What We've Learned
Lessons from our Projects
TechnoServe’s projects yield a wealth of lessons that can help us – and others – improve our work. Through this interactive platform, we share succinct insights from our projects every year, in order to build on this knowledge for even greater impact in the future.
Select a technical field below to see the lessons we have learned from our work, and click the links to learn more.
Messaging technology like WhatsApp can be an efficient way to aggregate demand for inputs among smallholder farmers and communicate with dealers.
Production timelines and crop suitability can vary significantly even within the same state, so it is important to understand local microclimates and conduct localized soil testing.
Improving farmers’ access to inputs requires a supply-and-demand approach that simultaneously:
- Develops better distribution channels
- Builds commercial demand for the products among farmers by clearly explaining their benefits.

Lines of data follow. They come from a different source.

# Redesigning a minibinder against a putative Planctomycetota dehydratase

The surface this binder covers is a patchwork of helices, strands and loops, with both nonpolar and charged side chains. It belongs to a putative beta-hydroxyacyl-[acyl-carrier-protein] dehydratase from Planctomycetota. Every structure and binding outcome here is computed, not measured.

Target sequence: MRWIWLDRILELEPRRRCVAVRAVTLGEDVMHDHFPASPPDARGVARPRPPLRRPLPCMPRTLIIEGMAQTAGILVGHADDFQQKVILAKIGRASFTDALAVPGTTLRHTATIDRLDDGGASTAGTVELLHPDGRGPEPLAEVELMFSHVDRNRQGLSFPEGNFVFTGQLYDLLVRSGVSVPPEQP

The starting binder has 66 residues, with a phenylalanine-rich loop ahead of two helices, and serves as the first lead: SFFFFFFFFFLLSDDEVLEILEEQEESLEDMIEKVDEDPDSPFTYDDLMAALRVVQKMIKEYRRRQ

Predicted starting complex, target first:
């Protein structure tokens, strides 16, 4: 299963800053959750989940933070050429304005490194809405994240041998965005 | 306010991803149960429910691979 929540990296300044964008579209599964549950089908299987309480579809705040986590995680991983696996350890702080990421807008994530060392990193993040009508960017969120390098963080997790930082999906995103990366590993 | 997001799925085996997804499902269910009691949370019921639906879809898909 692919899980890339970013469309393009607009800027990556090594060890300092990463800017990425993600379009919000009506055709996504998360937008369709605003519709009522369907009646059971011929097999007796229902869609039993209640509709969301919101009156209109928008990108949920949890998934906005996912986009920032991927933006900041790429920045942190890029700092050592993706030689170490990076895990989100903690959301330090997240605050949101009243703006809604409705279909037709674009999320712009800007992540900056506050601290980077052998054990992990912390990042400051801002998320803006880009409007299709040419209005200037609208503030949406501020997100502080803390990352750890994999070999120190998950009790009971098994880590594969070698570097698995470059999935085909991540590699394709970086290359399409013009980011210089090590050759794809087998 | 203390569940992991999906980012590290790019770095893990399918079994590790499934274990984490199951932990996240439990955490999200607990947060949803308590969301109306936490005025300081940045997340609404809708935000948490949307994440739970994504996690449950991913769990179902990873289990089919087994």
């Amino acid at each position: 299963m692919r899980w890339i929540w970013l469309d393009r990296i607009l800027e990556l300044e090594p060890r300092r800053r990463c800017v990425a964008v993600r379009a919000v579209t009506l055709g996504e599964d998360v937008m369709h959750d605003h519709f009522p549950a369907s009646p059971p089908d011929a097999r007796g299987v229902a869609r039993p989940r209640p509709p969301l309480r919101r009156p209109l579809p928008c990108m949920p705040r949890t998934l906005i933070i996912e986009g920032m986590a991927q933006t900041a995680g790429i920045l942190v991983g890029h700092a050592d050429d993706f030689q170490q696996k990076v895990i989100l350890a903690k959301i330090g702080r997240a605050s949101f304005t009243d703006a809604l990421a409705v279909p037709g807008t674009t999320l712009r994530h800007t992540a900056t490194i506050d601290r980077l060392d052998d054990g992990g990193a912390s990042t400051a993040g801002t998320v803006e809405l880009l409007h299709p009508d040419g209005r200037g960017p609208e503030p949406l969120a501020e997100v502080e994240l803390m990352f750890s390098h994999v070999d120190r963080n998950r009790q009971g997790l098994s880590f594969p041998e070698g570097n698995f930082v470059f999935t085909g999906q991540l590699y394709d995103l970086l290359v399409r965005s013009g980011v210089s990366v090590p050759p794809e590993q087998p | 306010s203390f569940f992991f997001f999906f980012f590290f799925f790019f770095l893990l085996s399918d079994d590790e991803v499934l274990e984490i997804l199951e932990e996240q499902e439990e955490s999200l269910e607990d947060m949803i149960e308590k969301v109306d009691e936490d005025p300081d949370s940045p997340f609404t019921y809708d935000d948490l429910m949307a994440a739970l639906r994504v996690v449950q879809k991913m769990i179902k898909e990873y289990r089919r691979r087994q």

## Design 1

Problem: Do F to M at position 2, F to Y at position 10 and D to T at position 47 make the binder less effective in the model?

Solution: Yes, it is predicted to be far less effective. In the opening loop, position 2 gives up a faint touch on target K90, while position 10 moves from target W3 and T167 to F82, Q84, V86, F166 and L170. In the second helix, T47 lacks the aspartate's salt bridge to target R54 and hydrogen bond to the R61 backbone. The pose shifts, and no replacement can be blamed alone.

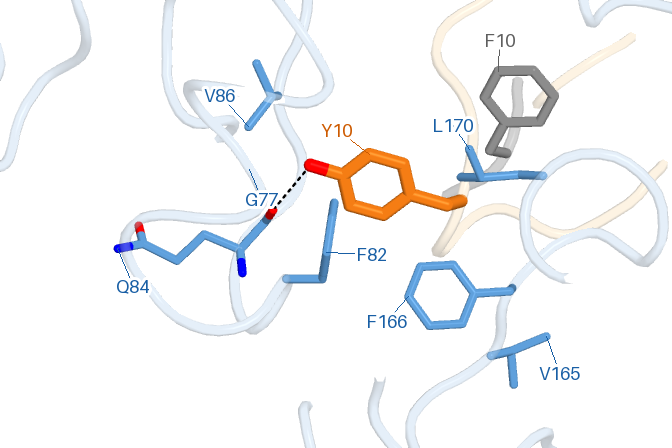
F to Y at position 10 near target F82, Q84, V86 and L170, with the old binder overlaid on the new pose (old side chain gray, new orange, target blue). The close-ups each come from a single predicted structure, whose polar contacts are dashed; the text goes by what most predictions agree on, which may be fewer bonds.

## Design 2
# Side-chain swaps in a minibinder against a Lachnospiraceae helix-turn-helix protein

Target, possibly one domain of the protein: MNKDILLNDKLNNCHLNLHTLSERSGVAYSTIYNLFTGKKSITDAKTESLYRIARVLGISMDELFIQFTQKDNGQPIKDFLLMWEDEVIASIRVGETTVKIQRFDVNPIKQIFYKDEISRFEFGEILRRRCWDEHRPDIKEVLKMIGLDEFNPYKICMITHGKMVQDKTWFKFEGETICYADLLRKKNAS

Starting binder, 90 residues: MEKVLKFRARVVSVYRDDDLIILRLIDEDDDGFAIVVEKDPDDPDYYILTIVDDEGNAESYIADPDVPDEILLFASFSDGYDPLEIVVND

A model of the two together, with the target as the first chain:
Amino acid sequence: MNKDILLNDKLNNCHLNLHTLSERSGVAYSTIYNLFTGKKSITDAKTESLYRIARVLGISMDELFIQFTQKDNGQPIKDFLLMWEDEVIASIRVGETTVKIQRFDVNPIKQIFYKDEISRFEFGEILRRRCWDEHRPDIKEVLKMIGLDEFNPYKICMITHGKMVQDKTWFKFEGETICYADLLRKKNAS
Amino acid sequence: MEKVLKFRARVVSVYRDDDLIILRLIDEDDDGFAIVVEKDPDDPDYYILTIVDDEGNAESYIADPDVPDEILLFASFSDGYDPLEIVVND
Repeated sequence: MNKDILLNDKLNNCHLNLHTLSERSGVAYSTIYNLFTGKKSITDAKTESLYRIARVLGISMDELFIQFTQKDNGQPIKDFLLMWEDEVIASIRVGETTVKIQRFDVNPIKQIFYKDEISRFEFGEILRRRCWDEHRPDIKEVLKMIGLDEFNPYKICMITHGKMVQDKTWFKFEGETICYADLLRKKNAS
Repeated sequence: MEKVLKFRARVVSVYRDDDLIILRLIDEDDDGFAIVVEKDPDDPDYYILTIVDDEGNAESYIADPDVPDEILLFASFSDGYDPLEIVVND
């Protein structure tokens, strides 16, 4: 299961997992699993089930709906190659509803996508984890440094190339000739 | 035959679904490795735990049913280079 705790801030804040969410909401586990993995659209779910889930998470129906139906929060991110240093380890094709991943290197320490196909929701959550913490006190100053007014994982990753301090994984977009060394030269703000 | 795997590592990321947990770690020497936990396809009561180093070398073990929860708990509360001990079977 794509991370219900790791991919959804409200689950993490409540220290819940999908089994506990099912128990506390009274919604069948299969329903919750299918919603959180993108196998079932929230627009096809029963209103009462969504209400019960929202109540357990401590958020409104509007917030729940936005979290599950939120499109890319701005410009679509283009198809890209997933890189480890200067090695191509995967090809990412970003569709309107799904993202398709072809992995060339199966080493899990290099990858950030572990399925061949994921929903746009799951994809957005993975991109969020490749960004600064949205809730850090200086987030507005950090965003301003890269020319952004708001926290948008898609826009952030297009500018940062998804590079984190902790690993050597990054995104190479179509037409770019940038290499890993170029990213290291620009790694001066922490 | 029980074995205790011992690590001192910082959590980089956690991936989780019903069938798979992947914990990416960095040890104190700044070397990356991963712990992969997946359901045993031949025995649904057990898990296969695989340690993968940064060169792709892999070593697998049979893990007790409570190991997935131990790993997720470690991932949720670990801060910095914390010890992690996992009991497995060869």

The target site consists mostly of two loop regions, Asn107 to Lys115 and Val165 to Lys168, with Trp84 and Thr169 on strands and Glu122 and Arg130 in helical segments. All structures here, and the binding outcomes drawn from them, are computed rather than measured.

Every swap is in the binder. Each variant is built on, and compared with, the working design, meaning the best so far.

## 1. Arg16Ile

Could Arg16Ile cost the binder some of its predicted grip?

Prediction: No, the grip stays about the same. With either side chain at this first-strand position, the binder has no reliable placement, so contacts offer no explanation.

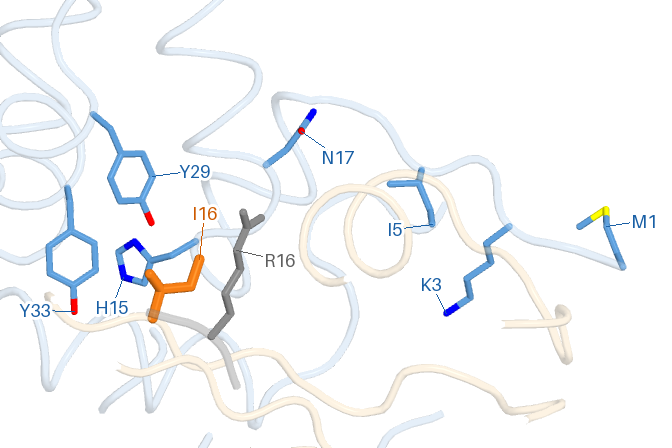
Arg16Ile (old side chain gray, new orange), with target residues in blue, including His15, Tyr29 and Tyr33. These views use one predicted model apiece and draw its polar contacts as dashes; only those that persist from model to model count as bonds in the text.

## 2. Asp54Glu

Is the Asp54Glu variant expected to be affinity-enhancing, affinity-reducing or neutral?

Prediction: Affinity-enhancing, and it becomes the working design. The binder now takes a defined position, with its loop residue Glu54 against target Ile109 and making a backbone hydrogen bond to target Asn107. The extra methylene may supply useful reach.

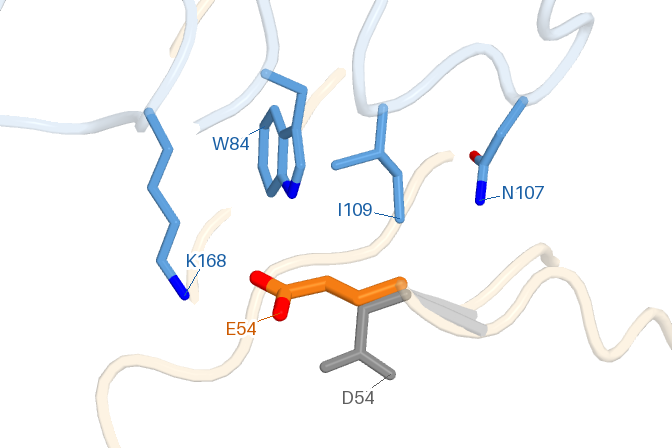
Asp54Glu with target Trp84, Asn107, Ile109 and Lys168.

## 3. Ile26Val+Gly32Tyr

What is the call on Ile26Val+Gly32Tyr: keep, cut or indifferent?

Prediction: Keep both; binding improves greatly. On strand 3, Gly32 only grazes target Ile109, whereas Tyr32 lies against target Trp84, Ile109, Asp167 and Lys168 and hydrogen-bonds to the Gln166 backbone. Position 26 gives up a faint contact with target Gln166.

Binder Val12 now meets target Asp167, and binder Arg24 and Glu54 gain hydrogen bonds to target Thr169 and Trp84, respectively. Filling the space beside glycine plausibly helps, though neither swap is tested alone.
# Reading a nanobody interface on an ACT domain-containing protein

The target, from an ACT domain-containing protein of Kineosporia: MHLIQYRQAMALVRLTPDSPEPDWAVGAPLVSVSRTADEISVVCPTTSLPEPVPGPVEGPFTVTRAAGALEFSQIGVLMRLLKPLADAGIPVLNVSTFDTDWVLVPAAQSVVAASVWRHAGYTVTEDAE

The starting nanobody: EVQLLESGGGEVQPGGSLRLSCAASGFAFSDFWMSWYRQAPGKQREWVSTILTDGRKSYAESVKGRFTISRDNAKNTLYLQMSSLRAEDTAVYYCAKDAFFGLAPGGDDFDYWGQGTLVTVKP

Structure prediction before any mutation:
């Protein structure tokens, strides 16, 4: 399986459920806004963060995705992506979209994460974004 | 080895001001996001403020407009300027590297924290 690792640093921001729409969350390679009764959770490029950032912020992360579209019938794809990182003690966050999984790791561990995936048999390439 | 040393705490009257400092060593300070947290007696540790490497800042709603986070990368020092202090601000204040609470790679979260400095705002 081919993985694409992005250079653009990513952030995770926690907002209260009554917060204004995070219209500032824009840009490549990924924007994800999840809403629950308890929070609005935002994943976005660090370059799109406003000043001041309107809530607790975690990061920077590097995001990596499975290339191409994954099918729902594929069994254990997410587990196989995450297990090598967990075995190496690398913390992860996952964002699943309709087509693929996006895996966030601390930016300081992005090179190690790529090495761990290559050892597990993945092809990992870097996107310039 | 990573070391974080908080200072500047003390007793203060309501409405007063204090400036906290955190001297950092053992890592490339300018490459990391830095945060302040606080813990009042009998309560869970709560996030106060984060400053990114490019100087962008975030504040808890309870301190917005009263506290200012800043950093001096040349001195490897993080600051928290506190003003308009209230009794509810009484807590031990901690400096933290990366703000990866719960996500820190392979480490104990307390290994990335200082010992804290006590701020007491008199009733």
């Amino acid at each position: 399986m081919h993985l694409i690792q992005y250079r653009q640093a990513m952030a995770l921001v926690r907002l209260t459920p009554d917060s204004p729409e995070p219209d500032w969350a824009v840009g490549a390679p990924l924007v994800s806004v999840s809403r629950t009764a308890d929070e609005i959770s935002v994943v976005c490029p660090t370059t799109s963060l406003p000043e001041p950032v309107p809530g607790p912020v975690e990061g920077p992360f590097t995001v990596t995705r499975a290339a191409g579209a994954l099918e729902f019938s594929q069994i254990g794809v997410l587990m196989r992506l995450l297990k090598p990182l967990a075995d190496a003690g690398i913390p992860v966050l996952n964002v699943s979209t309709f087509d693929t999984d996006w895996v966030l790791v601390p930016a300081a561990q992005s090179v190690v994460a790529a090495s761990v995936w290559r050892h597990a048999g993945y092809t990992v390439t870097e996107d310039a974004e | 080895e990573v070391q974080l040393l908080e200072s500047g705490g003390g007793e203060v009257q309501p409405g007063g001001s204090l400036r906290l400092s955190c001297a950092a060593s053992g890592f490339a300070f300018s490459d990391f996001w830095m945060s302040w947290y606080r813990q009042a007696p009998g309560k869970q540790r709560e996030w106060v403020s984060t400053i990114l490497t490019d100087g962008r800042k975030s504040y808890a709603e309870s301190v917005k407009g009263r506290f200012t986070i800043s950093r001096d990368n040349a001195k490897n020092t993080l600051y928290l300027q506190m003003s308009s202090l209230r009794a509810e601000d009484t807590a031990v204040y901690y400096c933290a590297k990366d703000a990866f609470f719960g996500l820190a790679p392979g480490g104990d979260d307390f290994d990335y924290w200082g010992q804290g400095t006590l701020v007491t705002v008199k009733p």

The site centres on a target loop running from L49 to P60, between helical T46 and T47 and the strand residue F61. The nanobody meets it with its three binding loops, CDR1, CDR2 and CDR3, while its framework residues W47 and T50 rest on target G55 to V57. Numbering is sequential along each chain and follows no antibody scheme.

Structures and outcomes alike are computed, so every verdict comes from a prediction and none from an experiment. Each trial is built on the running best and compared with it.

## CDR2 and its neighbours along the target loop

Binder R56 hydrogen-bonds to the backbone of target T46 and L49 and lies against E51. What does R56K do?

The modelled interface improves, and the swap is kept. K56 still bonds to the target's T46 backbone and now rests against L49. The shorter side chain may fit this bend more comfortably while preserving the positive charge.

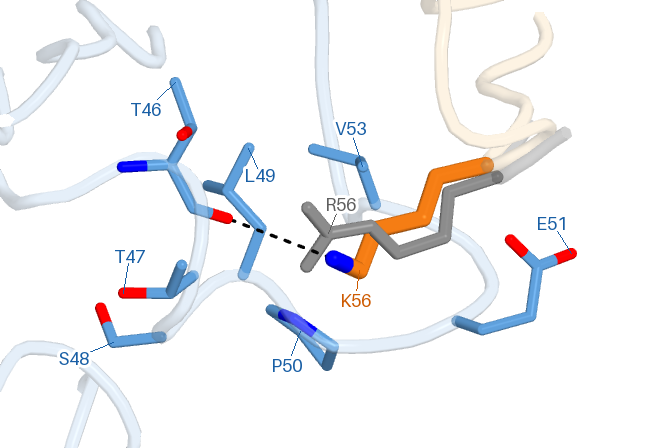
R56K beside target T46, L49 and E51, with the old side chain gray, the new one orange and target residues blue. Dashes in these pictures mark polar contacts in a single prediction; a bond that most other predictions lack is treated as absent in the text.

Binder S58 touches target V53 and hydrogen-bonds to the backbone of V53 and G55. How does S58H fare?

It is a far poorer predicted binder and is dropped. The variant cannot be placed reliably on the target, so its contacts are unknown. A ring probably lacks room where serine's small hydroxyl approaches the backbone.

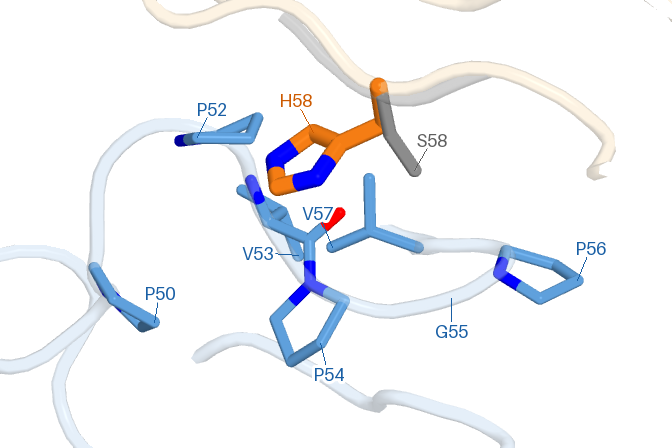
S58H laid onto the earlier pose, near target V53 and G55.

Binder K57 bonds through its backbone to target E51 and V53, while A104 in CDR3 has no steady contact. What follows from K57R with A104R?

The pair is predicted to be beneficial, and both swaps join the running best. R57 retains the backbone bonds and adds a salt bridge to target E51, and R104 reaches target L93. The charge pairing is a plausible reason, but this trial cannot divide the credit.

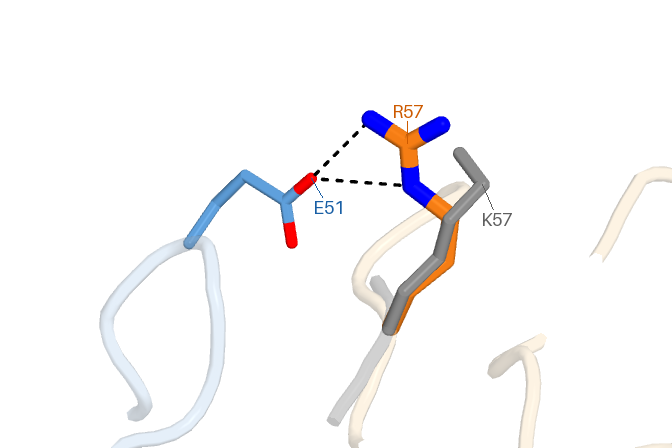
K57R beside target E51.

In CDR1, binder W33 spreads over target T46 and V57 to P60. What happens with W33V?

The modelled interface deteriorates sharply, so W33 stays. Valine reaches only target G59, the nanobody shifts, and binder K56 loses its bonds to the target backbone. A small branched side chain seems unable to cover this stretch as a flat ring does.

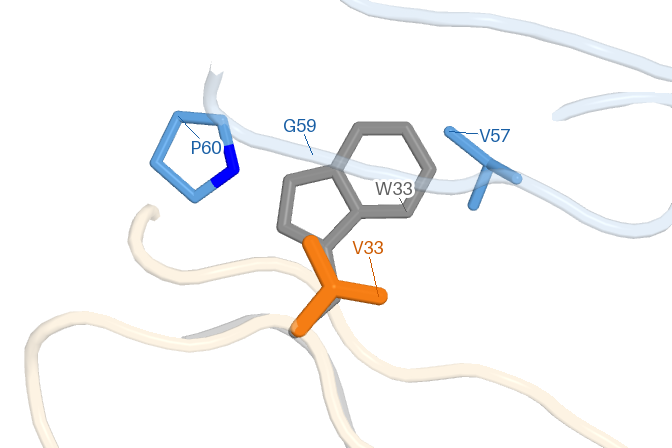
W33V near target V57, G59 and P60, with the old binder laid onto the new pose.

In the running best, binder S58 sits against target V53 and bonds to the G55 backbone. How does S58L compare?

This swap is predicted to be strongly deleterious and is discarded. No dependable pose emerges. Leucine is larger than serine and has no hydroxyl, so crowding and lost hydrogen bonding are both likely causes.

Programs should provide training on handling coffee seedlings, because poor nursery practices often lead to defective roots, limiting the productivity of trees.
Farmers who rent land from others are reluctant to make investments for soil conservation and other climate-smart practices, as they don't know how long they will be able to rent that land. Helping farmers negotiate longer lease terms from landowners can help mitigate this problem.
Community seed banks are more likely to succeed and continue operating when they are linked to a producer organization and have access to an irrigation system.
As climate change makes rainfall more erratic, training on soil conservation, shade management, and rainwater capture become increasingly important.
Often, farmers don't track how much they feed their animals, so underfeeding and overfeeding are rampant. Bringing a scale to training so farmers can see if they are deviating from the recommended amounts is an effective tool to combat this.
Because soils often lose minerals due to intensive cropping, cattle fodder needs to be supplemented with mineral mixtures. While this represents an extra expense, the return on investment is high.
One of the major drags on milk productivity is the poor quality of artificial cattle insemination services provided by private firms. Training farmers to ask the right questions of these providers and check their work leads to better services and improved yields.